A Teton County Library polling station during the primary election Aug. 18, 2020. (Angus M. Thuermer, Jr./WyoFile)

Wyoming voters’ have retained their right to change party affiliation on Election Day after a bill to restrict the practice died in the Wyoming House of Representatives. Senate File 97 – Change in party affiliation died quietly when it did not receive a first reading vote in the House by the deadline. As in years prior, the Wyoming Republican Party lobbied heavily in support of the bill, but that did not translate to enough support at the Capitol.

Several election reforms supported by the party failed, including a bill to implement a runoff system. Numerous election reforms opposed by the party succeeded.

“It’s a pretty clear indication that the state party certainly does not speak for all Republicans,” Rep. Landon Brown (R-Cheyenne) told WyoFile. 

Crossover voting

U.S. Sen. Rand Paul (R-Kentucky) trekked to the Little America Hotel and Resort complex on Cheyenne’s outskirts on Monday to endorse Cheney challenger Harriet Hageman’s candidacy. He also called on Wyoming lawmakers to pass SF 97 restricting cross-over voting.

“You need to call your state rep and say, ‘This needs to be a Republican-only primary,’” Rand said. 

The first nail in SF 97’s coffin came roughly two hours after Paul’s remarks when the House Appropriations Committee voted 5-2 on a “do not pass” recommendation. Had the committee voted to outright kill the bill, the House would have had the ability to bring it back to the floor with a simple majority vote. Per legislative rules, a “do not pass” recommendation lands a bill at the bottom of the general file, with a two-thirds majority vote needed to move it up for consideration to avoid the deadline. 

Before the committee made its decision, several members of the public voiced opposition to the bill. That included Angela Sylvester, a Laramie County resident, who said she did not vote in the last election because she was unable to secure childcare as a single mom. She worried the bill would add another obstacle to her civic participation. 

“I don’t like to vote along party lines. I want to vote for the best person,” she said. 

Gail Symons runs Civics 307, a non-partisan blog dedicated to educating the public on state government. She told the committee crossover voting isn’t the problem — voter turnout is. 

“On Election Day 2020, 53,420 registered Republicans stayed home,” Symons said, referencing data from the secretary of state’s office.

Kathy Russell, on the left, testifies to the House Appropriations Committee. Russell is executive director of the Wyoming Republican Party. (Screenshot/Wyoming Legislature)

Kathy Russell spoke in favor of the bill and told the committee party switching is used to “stymie the political process of the political parties.” 

Russell is the executive director of the Wyoming Republican Party, but did not identify herself as party leadership to the committee. Nina Webber, a GOP national committee woman, also testified in favor of the bill without identifying herself as party leadership. 

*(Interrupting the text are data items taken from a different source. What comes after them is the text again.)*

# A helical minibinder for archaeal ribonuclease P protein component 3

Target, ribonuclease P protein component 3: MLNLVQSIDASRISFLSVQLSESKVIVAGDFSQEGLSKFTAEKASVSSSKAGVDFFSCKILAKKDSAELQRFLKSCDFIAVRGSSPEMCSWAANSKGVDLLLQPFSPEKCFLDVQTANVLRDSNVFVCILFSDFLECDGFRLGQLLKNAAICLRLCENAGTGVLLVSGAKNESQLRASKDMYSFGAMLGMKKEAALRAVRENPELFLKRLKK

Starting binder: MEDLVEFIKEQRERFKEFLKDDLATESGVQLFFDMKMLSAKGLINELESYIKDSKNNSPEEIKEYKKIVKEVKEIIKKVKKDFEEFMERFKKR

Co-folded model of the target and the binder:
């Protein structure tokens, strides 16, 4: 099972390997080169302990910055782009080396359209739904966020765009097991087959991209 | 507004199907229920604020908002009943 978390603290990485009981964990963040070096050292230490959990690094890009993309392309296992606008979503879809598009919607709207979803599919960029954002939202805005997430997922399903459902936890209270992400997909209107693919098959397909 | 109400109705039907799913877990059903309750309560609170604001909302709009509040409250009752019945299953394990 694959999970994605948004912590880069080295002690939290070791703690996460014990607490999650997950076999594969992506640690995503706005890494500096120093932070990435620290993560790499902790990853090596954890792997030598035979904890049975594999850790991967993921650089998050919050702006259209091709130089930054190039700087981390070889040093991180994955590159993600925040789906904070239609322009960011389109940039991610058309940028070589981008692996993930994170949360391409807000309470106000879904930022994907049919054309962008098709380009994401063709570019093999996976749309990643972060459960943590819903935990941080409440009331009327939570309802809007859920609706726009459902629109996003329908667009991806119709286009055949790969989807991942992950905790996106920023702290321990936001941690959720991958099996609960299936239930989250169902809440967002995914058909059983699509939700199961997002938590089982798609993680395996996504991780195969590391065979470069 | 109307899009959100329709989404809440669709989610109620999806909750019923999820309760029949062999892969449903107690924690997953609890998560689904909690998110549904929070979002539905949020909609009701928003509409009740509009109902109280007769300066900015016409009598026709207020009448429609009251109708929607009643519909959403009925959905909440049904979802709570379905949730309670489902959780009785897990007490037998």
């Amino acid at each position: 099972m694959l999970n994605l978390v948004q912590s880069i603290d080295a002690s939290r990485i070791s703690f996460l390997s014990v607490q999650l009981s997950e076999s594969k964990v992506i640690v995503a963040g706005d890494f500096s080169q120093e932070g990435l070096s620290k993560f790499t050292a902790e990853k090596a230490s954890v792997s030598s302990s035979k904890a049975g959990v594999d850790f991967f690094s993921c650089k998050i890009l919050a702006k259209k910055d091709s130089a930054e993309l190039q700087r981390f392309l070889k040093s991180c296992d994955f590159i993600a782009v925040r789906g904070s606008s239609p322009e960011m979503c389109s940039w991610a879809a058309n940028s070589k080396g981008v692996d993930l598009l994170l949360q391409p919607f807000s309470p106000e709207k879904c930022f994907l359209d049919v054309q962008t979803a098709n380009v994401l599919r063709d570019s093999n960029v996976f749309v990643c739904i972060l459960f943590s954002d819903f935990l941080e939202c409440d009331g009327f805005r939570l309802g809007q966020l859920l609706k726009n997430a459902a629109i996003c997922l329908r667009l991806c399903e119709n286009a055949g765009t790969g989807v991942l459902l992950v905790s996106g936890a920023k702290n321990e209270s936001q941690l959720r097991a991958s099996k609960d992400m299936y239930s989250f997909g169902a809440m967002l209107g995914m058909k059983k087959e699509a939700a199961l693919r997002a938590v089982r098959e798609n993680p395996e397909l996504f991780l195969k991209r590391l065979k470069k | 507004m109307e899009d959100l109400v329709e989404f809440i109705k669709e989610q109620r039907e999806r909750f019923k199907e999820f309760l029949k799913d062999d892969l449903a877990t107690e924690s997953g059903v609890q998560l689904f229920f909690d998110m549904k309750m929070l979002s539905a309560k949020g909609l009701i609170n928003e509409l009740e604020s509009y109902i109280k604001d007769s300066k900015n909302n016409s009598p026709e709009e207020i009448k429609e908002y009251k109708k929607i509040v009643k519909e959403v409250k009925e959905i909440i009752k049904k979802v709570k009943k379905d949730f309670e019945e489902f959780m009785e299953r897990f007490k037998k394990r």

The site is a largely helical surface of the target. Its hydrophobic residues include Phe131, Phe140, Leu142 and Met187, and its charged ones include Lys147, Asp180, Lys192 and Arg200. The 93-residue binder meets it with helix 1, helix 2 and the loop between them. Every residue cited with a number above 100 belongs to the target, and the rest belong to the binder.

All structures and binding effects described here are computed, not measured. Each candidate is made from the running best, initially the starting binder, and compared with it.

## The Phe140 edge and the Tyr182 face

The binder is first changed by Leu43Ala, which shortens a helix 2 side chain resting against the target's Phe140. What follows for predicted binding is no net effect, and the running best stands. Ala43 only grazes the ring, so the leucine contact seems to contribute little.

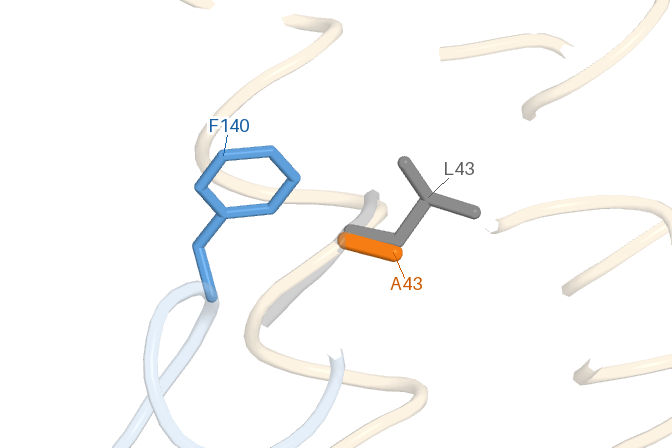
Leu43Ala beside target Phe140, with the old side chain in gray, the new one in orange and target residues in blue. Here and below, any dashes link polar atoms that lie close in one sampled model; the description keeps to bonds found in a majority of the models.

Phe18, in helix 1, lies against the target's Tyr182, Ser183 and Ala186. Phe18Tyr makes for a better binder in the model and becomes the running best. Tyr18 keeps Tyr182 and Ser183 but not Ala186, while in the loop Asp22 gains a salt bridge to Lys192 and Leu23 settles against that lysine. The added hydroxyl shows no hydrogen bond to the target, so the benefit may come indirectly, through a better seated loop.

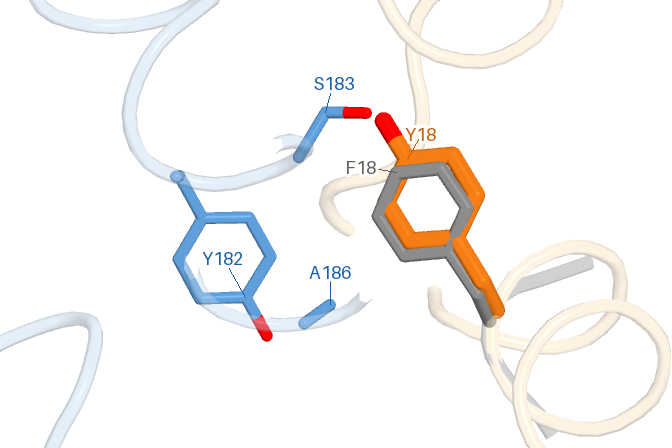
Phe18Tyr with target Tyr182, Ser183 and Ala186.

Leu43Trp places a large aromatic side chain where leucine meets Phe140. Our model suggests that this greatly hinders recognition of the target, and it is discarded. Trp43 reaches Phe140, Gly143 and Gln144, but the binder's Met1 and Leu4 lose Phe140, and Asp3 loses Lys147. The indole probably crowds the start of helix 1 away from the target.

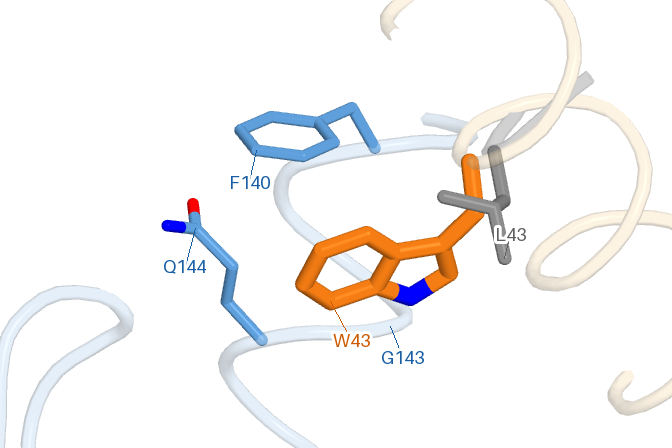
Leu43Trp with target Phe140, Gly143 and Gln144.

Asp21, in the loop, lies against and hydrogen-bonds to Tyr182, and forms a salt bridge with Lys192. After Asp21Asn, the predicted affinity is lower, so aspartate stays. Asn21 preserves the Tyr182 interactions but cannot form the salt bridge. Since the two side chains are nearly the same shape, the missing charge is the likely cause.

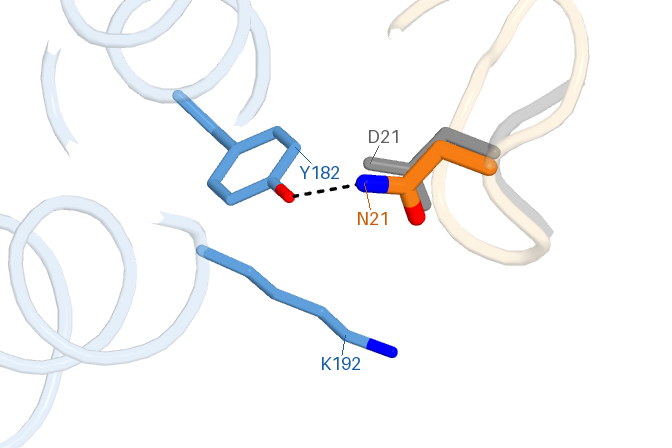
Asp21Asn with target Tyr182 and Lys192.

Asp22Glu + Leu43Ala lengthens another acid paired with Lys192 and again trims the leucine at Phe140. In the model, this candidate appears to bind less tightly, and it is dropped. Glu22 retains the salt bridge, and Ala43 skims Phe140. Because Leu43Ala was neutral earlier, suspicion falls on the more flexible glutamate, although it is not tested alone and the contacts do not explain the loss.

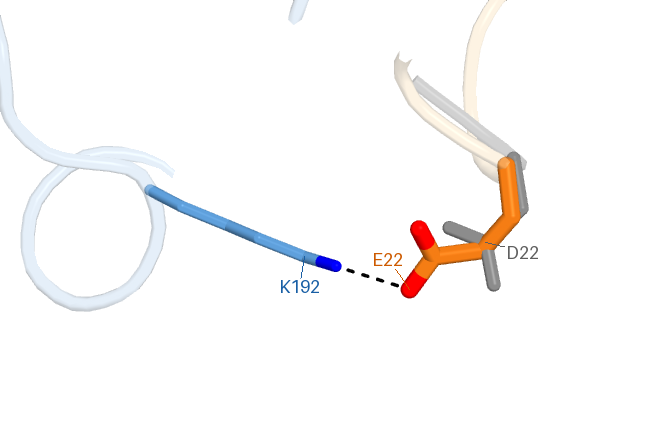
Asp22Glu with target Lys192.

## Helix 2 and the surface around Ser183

The bill died Tuesday night when the House adjourned. 

Absentee ballots

The number of Wyoming residents who vote by absentee ballot has been rapidly increasing. In 2020, 46% of the votes in Wyoming were cast by absentee ballot. That’s up from 28% in 2016 and was an all-time high for the state, according to Mary Lankford with the County Clerks’ Association of Wyoming. 

House Bill 52 – Timeline to prepare and process absentee ballots is meant to account for that by allowing county clerks to start counting absentee ballots the Thursday or Friday before Election Day.

“Wyoming likes their election results on election night,” Lankford told the Senate Corporations, Elections and Political Subdivisions Committee. When nearly half of the vote is by absentee ballot, Lankford said it’s hard for clerks to process ballots in a timely manner. 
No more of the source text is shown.